WHAT YOU HAVE TO DO
Could you write out, word for word, only the lines from the one containing "LC Lys53 to Arg, with" through the last line of the data below?

Stored records
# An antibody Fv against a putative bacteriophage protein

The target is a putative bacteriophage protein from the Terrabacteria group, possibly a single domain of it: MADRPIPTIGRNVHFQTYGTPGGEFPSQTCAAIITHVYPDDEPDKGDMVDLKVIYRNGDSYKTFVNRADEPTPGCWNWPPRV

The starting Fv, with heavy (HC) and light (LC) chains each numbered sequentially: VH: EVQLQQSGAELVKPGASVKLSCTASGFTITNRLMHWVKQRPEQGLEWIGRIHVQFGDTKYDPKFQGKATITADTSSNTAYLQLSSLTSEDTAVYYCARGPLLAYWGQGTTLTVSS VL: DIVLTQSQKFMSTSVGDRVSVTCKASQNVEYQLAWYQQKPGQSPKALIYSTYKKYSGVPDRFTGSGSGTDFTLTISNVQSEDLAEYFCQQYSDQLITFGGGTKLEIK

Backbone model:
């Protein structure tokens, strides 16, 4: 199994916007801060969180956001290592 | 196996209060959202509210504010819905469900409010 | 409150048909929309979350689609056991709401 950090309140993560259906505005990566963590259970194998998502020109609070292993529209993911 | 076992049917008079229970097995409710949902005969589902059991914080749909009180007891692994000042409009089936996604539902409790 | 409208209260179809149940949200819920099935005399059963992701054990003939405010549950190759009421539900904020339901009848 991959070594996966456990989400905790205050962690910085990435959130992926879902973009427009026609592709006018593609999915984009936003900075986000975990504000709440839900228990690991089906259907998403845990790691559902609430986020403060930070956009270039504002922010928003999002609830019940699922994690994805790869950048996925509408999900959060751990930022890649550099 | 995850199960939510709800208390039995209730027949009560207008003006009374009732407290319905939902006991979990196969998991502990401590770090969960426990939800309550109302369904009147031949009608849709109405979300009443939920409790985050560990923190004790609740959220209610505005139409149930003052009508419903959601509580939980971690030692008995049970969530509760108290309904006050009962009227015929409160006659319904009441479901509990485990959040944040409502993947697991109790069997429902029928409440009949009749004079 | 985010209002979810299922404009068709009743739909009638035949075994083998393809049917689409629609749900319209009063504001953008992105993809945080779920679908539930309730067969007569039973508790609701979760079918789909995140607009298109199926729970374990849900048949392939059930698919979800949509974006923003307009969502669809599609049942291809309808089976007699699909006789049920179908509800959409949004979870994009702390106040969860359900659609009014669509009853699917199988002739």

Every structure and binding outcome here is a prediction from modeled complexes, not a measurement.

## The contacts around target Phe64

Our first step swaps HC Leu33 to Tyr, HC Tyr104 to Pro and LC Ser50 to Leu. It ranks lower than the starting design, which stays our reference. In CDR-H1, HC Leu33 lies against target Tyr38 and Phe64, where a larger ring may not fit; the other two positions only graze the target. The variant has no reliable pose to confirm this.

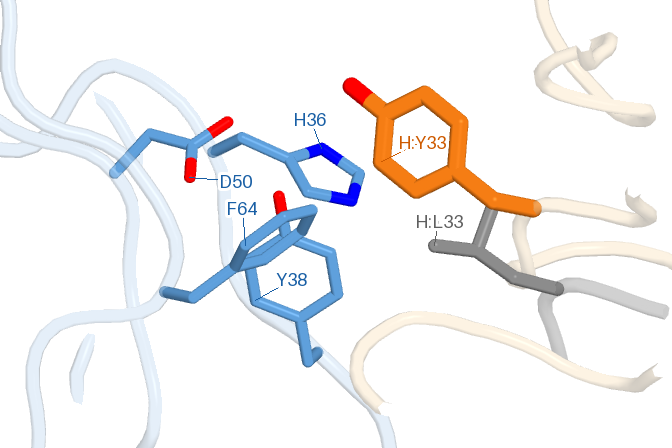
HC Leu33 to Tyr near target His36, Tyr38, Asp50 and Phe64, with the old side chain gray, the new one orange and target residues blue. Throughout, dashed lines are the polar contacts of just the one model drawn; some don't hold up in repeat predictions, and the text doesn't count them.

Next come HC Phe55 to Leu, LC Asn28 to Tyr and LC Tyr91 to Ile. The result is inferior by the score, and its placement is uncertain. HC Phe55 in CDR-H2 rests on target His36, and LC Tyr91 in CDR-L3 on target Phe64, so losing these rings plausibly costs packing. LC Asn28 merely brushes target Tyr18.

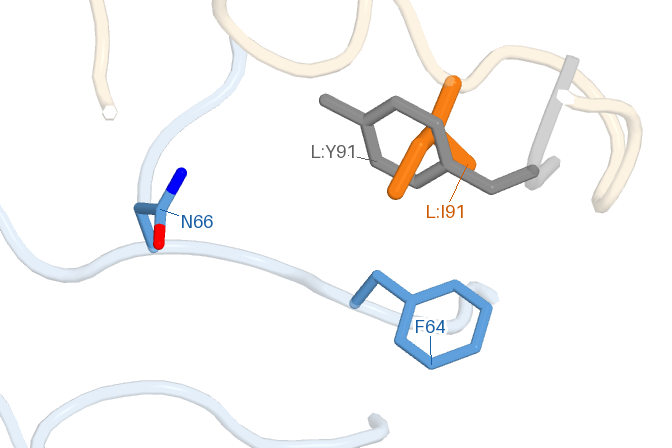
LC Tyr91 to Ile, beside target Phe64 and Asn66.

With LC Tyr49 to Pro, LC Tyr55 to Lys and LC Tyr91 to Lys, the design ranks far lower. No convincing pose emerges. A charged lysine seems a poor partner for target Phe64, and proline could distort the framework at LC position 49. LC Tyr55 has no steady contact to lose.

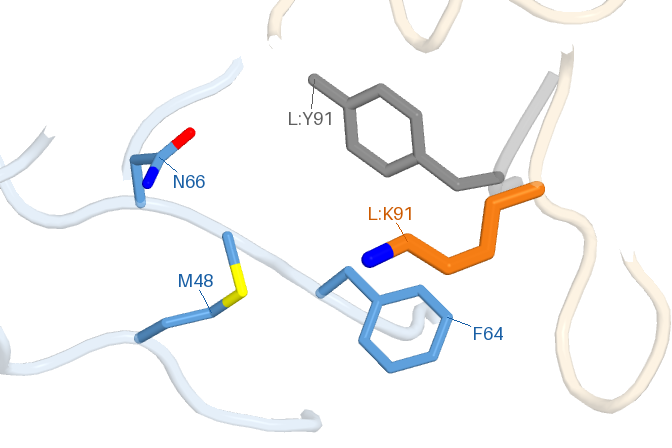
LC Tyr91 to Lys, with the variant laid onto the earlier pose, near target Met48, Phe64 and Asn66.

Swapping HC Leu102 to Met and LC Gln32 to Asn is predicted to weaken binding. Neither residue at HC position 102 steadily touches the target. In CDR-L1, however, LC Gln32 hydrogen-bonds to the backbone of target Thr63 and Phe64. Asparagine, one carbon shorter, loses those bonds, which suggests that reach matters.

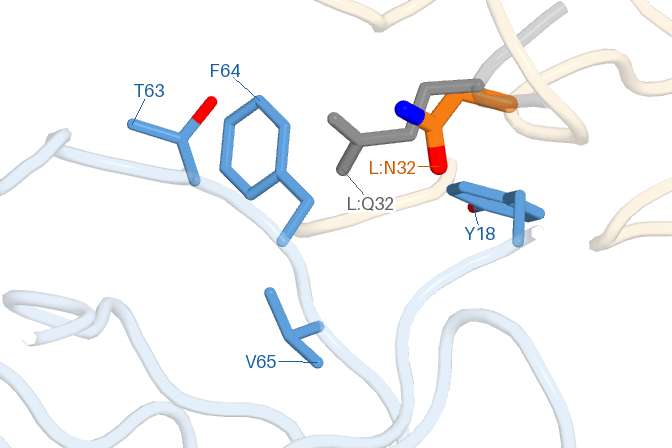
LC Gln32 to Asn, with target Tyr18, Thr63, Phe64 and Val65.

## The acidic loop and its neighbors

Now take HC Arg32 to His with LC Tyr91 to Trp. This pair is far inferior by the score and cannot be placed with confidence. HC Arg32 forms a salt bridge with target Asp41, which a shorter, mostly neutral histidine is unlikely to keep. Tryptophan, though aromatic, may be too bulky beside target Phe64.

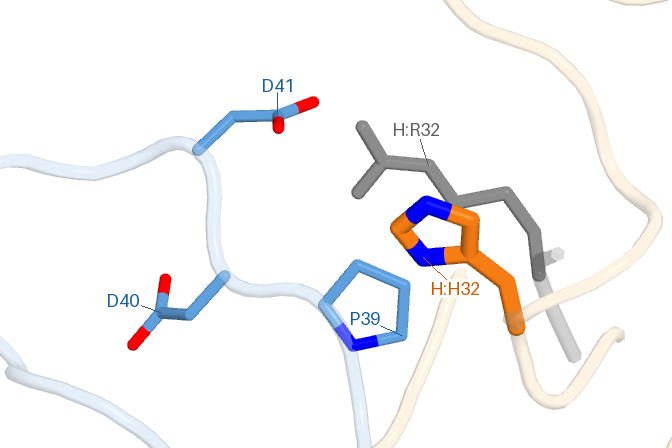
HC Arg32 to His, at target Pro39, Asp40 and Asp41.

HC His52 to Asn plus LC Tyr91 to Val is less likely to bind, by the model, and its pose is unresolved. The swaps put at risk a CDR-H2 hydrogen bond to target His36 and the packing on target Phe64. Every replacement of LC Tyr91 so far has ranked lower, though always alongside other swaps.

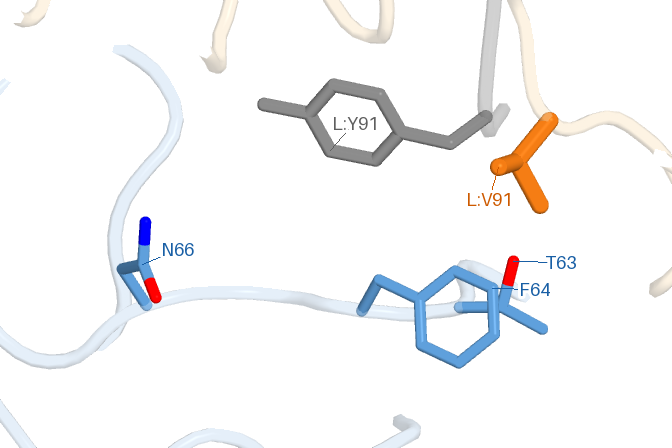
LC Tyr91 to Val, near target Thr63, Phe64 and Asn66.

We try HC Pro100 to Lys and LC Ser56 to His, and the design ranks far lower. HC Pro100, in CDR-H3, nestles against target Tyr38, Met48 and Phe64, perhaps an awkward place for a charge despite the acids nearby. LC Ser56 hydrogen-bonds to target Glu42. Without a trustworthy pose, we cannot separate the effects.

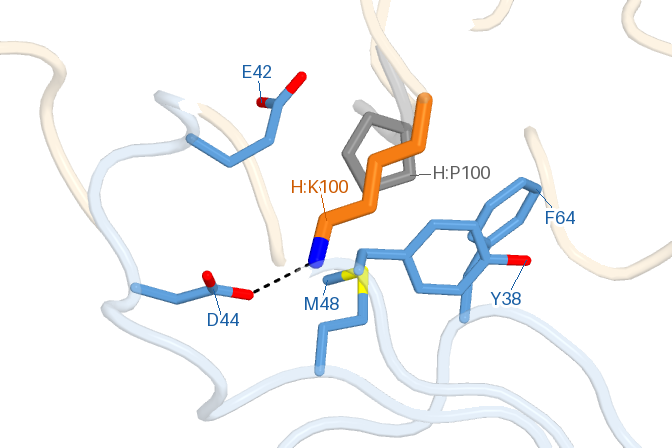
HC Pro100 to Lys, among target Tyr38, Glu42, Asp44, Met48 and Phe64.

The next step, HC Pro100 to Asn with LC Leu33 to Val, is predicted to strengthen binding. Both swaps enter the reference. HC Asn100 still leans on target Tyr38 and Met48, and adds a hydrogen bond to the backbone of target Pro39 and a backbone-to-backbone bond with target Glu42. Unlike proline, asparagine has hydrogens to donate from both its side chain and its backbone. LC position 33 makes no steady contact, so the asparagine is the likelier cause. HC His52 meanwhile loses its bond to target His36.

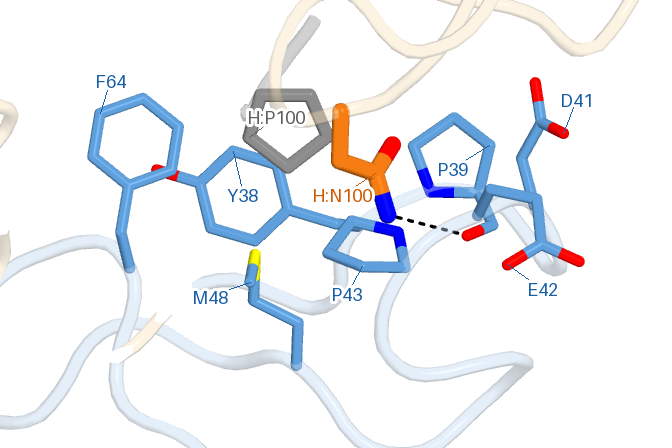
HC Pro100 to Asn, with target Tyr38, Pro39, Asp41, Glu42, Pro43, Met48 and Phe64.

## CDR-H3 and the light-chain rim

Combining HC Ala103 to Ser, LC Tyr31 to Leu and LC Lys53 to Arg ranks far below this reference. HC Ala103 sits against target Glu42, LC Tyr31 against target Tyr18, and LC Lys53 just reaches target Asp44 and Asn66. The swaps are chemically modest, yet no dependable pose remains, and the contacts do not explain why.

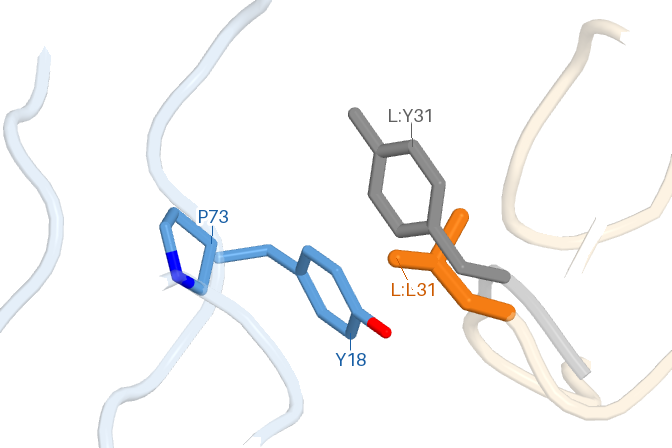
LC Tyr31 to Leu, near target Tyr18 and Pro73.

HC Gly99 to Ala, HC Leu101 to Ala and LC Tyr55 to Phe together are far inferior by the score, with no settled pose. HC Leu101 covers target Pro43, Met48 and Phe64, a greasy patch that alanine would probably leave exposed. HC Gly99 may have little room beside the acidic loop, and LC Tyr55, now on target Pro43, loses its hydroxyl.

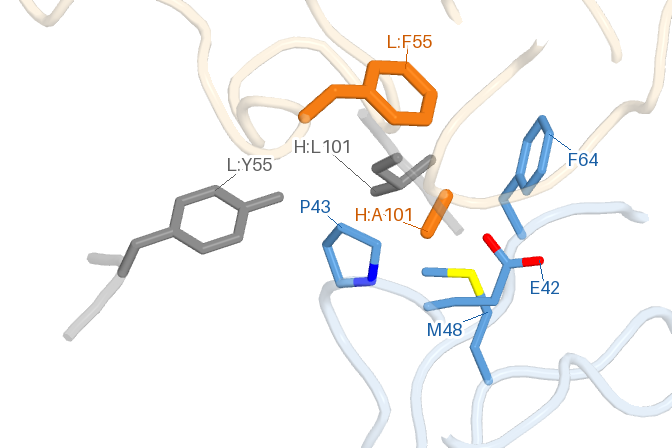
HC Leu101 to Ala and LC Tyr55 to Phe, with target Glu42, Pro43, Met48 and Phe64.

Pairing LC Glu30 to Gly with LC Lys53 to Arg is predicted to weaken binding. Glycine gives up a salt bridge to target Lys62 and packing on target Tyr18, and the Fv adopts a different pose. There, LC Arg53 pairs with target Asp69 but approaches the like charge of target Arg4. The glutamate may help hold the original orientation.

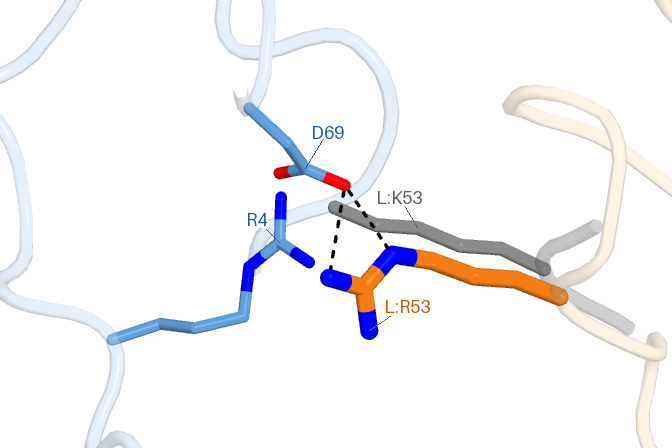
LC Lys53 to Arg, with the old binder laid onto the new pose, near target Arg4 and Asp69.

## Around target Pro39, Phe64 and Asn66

RESPONSE TO THE EXERCISE
LC Lys53 to Arg, with the old binder laid onto the new pose, near target Arg4 and Asp69.

## Around target Pro39, Phe64 and Asn66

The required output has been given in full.